In 2013, the EU announced a major new project ("flagship project") on graphene, on which researchers in many Member States will collaborate, especially physicists and chemists. It is possible, for example, to "break" double bonds in graphene - every second bond is such a bond - and replace them with two single bonds, to which various organic molecules can then be attached: this allows the properties of the system to be specifically influenced.

Hydrodynamic behaviour with unusual properties

In 2016, a so-called hydrodynamic ("liquid-like") behaviour of the electrons in graphene was found, but with extraordinary properties: For example. the Wiedemann-Franz law, otherwise valid for metallic systems, that the ratio of thermal and electrical conductivity divided by the Kelvin temperature T is equal to a universal constant in metallic systems, is violated in graphene, in that when the Fermi energy approaches the overlap point, the thermal conductivity becomes much too large (i.e. the specific thermal resistance becomes much too small).
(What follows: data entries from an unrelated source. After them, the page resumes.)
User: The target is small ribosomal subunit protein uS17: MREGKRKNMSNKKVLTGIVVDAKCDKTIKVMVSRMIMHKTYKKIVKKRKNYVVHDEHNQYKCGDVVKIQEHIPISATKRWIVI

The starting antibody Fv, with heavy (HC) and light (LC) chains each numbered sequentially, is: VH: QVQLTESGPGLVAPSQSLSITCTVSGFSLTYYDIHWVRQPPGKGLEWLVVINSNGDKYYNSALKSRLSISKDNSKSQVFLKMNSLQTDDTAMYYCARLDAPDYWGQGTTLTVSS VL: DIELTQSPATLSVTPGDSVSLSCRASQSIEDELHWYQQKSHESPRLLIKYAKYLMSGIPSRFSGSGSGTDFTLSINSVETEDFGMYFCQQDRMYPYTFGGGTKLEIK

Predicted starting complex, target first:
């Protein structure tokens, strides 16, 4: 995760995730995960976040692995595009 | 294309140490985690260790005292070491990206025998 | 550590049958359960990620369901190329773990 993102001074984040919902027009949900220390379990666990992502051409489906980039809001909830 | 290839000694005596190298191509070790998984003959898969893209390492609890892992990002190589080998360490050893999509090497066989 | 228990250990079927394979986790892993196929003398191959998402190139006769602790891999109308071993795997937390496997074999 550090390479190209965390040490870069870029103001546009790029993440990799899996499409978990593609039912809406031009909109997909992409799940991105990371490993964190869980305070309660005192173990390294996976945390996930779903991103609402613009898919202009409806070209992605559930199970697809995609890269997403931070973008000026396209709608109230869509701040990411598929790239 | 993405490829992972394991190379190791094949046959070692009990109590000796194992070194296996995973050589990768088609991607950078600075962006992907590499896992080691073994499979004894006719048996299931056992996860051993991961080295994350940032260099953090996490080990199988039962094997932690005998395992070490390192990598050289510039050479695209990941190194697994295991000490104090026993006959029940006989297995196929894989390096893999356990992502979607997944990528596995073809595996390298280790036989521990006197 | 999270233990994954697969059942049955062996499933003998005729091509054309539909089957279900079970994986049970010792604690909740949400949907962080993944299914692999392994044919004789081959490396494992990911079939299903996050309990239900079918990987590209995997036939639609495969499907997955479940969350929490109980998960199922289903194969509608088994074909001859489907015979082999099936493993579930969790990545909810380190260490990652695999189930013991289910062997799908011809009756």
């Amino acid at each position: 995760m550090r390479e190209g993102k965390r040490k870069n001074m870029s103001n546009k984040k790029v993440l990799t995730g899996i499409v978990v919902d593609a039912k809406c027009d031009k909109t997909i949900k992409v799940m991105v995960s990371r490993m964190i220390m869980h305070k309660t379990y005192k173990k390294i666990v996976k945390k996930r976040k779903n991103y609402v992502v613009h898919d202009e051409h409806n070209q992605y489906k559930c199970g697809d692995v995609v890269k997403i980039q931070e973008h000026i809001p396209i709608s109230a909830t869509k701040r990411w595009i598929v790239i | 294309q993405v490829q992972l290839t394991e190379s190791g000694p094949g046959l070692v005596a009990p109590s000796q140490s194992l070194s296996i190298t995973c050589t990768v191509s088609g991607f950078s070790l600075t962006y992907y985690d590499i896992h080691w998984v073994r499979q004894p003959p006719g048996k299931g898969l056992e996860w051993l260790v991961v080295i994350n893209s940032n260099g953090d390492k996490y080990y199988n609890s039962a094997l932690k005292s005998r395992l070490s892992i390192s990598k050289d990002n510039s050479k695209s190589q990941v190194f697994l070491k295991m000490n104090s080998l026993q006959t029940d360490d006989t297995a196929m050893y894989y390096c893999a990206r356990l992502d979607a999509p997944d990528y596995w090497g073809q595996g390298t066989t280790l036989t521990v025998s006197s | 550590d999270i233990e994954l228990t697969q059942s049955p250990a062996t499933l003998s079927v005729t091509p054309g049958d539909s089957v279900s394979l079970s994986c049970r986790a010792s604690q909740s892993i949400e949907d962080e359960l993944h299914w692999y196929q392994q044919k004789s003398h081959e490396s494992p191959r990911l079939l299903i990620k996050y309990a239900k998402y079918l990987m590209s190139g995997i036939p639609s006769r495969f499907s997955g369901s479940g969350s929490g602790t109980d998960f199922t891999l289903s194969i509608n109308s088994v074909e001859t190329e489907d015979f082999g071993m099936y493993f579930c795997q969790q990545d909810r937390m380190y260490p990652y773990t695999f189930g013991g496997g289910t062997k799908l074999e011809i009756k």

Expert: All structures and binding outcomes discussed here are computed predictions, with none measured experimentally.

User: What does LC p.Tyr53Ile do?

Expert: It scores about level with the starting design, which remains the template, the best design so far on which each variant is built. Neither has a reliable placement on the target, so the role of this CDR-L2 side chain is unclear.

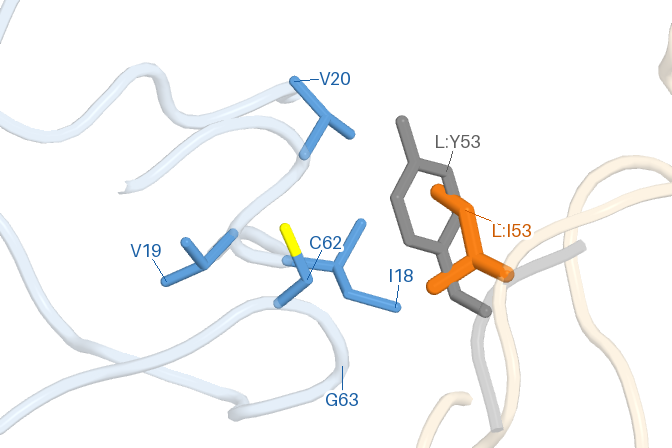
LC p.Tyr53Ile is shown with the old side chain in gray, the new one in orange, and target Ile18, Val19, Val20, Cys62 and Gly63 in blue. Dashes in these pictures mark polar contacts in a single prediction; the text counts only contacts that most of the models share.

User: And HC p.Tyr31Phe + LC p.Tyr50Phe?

Moreover, in this electron fluid (technical term: Dirac fluid) one observes an unusual tendency to form vortex structures.

Questions and Answers

Q: What is graphene?

A: Graphene is one of the forms of carbon, with a two-dimensional honeycomb or 'chicken wire' structure made up of carbon atoms and their bonds.

Q: How is graphene related to graphite?

A: Graphite is many graphene sheets stacked together - three million graphene sheets stacked to form graphite would be only one millimetre thick.

Q: Who coined the term 'graphene'?

A: The term 'graphene' was coined as a combination of graphite and the suffix '-ene' by Hanns-Peter Boehm in 1962.

Q: What did Sir Andre Geim and Sir Konstantin Novoselov win the Nobel Prize in Physics for 2010 for?

A: Sir Andre Geim and Sir Konstantin Novoselov won the Nobel Prize in Physics for 2010 "for groundbreaking experiments regarding the two-dimensional material graphene".

Q: What are some possible applications of graphene?

A: Possible applications of graphene include supercapacitors.

Q: What other forms or allotropes does carbon have besides graphene?

A: Other forms or allotropes that carbon has besides graphene include diamonds, graphite, charcoal, fullerene and carbon nanotubes.